Keeping pace with off-premise ordering
Wendy's is revamping design elements as minor as front counter layout and as major as building concepts to ensure that delivery drivers have a convenient experience, Pringle said.
The company began developing drive-thru-only designs before the pandemic, Pringle said, and has multiple such restaurants in its pipeline that are under construction, including in the United Kingdom. The chain also opened a drive-thru-only unit in the Philippines earlier this year where guests can collect mobile orders, she said.

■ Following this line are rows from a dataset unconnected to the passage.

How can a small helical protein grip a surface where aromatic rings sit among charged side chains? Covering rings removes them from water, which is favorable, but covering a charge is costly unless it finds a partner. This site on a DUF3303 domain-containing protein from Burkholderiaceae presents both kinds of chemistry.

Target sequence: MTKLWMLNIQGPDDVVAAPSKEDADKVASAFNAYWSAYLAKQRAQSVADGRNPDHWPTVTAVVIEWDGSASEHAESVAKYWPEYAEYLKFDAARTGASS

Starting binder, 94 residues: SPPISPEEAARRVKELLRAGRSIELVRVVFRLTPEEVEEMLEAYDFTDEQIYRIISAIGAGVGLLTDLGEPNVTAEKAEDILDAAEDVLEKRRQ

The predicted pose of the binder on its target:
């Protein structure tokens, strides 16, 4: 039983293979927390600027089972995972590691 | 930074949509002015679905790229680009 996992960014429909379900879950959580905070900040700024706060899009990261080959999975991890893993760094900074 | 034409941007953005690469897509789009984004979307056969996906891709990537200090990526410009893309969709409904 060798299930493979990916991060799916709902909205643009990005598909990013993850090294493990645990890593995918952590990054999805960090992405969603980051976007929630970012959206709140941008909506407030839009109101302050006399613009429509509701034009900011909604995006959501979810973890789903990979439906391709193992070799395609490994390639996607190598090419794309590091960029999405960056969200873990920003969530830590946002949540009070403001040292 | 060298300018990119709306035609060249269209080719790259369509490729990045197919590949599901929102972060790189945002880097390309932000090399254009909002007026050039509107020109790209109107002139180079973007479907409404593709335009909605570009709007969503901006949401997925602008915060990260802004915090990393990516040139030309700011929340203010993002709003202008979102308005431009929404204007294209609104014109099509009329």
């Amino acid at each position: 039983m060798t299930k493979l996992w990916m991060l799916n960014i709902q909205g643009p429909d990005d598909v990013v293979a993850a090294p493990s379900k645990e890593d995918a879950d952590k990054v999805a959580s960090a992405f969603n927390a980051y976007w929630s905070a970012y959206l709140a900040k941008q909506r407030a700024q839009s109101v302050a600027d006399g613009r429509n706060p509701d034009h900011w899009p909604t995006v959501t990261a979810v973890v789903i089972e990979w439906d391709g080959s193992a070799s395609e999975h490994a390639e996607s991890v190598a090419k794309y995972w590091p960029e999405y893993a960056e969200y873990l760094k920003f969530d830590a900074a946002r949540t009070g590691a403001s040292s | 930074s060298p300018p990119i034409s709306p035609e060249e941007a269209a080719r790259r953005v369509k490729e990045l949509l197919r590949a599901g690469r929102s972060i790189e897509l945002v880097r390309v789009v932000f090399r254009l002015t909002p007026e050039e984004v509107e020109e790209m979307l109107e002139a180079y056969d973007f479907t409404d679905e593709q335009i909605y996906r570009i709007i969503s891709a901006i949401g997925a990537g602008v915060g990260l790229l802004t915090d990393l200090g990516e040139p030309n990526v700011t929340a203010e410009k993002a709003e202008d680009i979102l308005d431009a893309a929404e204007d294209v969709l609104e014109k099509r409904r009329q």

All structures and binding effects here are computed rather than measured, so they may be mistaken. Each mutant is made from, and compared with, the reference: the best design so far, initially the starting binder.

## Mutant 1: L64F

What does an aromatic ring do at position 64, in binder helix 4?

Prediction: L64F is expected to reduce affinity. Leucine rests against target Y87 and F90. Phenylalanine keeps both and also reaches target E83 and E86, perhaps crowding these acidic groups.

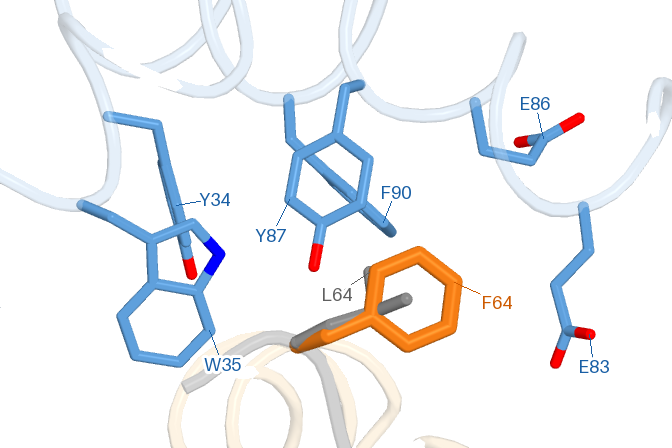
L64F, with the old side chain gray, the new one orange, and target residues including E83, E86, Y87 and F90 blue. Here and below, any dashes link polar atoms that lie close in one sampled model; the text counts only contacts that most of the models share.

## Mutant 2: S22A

The chain will evaluate the needs of customers in specific trade areas when evaluating whether a traditional restaurant format or drive-thru-only model will best serve that market, Pringle said. Still, while the company thinks that these off-premise-focused locations can drive efficiencies and expand its diner reach, it's "not going away from dining rooms," Pringle said.
Wendy's is also pursuing delivery-only locations as a way to broaden its access to customers.
"In the U.S., we only have one restaurant for every 135,000 people in some of our biggest metro cities. That's people having to give up on having Wendy's — we don't want to have that," Pringle said. "So we want to bring Wendy’s to people through the convenience of delivery, and we think these dark kitchens can help us do that."
Wendy’s already has ghost kitchen locations in the U.S., Pringle said, and partnered with Rebel Foods last year to launch delivery-only units in India. In late 2020, the restaurant also teamed with Reef Technology to launch what it calls "Neighborhood Kitchens" in Toronto, Canada. These units look like food trucks but are delivery-only kitchens on wheels that allow Wendy’s to "go into some of the biggest cities around the world where we don't have traditional restaurants," Pringle said.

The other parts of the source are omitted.